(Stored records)
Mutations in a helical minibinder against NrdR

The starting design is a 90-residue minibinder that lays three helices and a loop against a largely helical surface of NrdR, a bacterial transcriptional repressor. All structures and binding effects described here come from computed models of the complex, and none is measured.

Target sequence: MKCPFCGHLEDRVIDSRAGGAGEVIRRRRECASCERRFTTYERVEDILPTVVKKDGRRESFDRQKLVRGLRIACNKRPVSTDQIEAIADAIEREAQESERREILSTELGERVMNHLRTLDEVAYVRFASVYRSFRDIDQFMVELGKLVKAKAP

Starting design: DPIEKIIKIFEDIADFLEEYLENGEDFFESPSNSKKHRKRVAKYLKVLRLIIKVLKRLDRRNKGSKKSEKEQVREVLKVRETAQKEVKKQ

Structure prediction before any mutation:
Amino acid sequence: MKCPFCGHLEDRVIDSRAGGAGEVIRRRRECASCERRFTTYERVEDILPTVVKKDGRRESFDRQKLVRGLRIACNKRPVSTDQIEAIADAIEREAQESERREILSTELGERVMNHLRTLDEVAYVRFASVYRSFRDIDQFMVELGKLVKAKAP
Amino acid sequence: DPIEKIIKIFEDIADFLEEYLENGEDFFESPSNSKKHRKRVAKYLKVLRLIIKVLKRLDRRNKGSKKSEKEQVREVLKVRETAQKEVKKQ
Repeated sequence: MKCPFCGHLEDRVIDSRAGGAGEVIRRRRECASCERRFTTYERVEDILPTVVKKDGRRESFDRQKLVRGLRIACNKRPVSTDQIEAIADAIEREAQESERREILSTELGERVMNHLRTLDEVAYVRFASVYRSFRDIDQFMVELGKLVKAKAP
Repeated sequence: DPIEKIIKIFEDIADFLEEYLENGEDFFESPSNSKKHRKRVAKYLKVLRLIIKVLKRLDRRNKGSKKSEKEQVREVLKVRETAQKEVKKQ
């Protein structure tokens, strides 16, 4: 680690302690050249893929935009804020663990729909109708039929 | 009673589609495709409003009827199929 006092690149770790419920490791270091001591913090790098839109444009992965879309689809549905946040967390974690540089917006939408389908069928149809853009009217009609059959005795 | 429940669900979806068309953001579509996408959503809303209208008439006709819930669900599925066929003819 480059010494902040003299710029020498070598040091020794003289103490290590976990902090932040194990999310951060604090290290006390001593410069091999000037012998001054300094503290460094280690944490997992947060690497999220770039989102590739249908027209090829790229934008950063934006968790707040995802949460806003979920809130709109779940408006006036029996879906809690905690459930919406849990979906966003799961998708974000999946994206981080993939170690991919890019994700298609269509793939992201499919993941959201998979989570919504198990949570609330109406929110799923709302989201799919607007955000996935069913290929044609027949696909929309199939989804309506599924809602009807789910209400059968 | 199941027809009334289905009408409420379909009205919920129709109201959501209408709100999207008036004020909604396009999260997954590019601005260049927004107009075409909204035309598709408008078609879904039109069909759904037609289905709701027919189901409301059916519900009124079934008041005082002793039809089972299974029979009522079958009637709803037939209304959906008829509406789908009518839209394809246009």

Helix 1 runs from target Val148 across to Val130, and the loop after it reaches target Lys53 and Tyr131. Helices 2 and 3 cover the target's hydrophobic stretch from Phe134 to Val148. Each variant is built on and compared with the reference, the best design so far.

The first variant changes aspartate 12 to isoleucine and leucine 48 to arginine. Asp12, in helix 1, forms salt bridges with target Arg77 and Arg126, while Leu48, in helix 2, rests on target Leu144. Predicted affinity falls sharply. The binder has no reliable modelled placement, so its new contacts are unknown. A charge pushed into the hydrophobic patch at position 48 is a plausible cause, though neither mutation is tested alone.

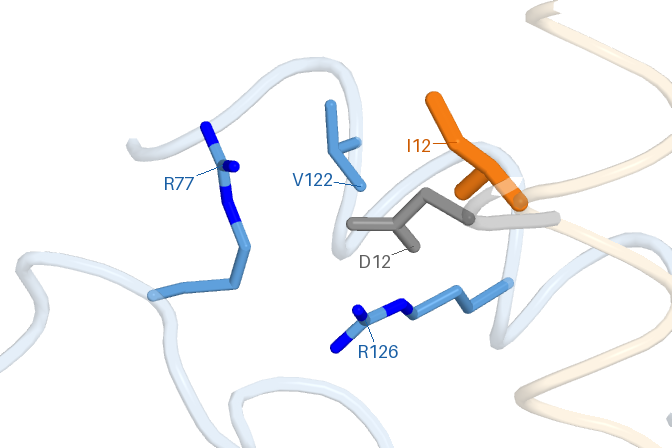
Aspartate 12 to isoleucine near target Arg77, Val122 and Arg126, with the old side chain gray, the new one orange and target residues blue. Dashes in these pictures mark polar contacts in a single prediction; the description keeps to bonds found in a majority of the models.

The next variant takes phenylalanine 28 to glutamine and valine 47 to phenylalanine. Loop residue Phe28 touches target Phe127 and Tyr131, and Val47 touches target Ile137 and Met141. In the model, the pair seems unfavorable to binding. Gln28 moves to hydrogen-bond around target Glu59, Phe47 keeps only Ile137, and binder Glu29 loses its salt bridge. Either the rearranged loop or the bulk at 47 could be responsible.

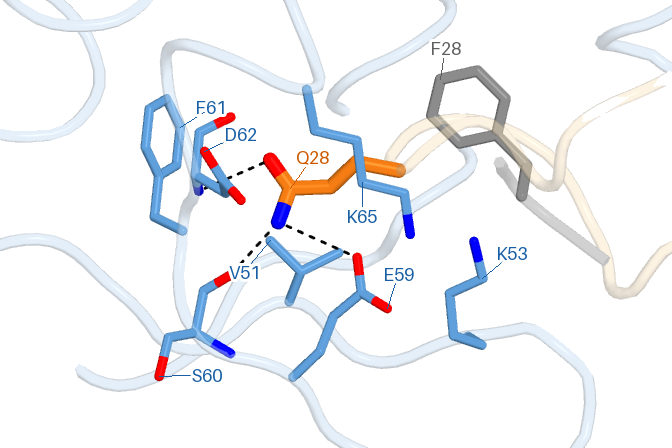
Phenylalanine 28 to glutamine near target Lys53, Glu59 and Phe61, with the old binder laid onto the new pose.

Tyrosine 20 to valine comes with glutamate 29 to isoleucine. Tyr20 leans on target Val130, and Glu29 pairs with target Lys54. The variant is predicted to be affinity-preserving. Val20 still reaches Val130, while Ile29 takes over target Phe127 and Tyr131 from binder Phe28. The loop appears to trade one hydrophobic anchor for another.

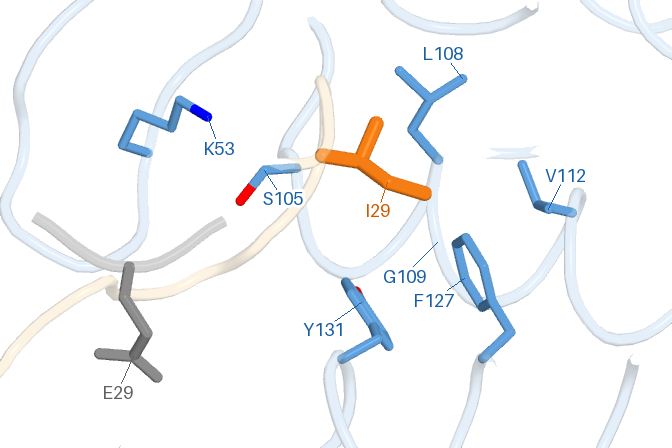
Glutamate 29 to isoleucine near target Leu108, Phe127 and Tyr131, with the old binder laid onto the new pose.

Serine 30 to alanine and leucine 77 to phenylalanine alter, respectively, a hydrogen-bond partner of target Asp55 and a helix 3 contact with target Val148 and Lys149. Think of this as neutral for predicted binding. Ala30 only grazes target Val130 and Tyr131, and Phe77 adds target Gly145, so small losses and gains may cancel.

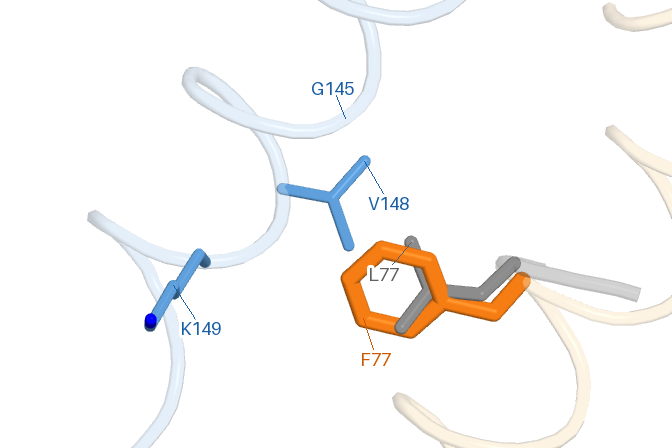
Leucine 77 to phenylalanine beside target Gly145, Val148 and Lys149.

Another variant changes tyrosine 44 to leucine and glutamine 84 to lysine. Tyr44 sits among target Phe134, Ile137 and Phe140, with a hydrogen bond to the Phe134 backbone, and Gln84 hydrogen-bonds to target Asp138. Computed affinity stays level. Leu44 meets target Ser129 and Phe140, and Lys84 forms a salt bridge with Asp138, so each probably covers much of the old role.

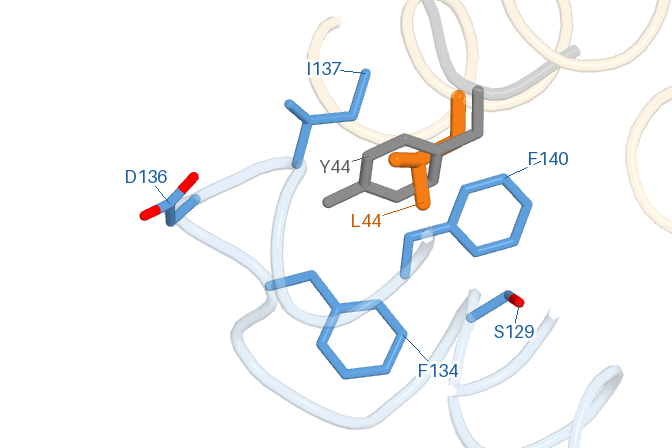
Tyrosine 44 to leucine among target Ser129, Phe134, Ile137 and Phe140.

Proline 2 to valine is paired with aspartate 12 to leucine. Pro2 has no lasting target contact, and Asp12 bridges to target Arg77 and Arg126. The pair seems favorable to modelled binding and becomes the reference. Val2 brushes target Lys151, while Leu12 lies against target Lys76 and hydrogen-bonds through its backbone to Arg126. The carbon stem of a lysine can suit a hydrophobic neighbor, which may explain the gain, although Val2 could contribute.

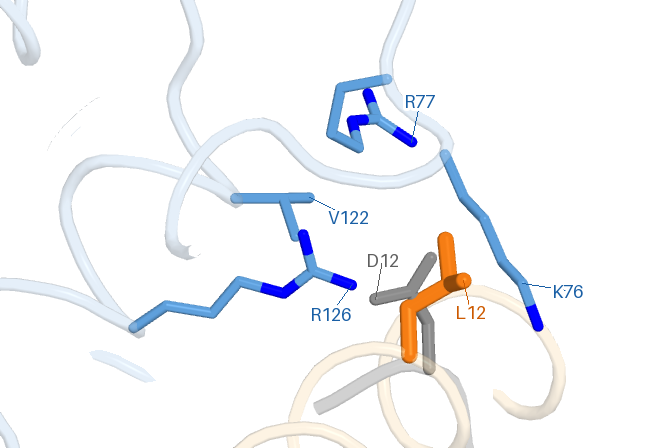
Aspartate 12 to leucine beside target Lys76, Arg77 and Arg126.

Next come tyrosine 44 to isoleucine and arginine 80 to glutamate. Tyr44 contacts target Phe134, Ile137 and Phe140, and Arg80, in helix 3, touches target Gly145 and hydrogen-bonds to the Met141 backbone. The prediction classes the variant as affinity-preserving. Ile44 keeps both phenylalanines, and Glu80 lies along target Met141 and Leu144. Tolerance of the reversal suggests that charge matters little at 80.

#### TASK PROMPT:
Among the lines above, find those containing the word "models" and copy each.

#### SOLUTION:
The starting design is a 90-residue minibinder that lays three helices and a loop against a largely helical surface of NrdR, a bacterial transcriptional repressor. All structures and binding effects described here come from computed models of the complex, and none is measured.
Aspartate 12 to isoleucine near target Arg77, Val122 and Arg126, with the old side chain gray, the new one orange and target residues blue. Dashes in these pictures mark polar contacts in a single prediction; the description keeps to bonds found in a majority of the models.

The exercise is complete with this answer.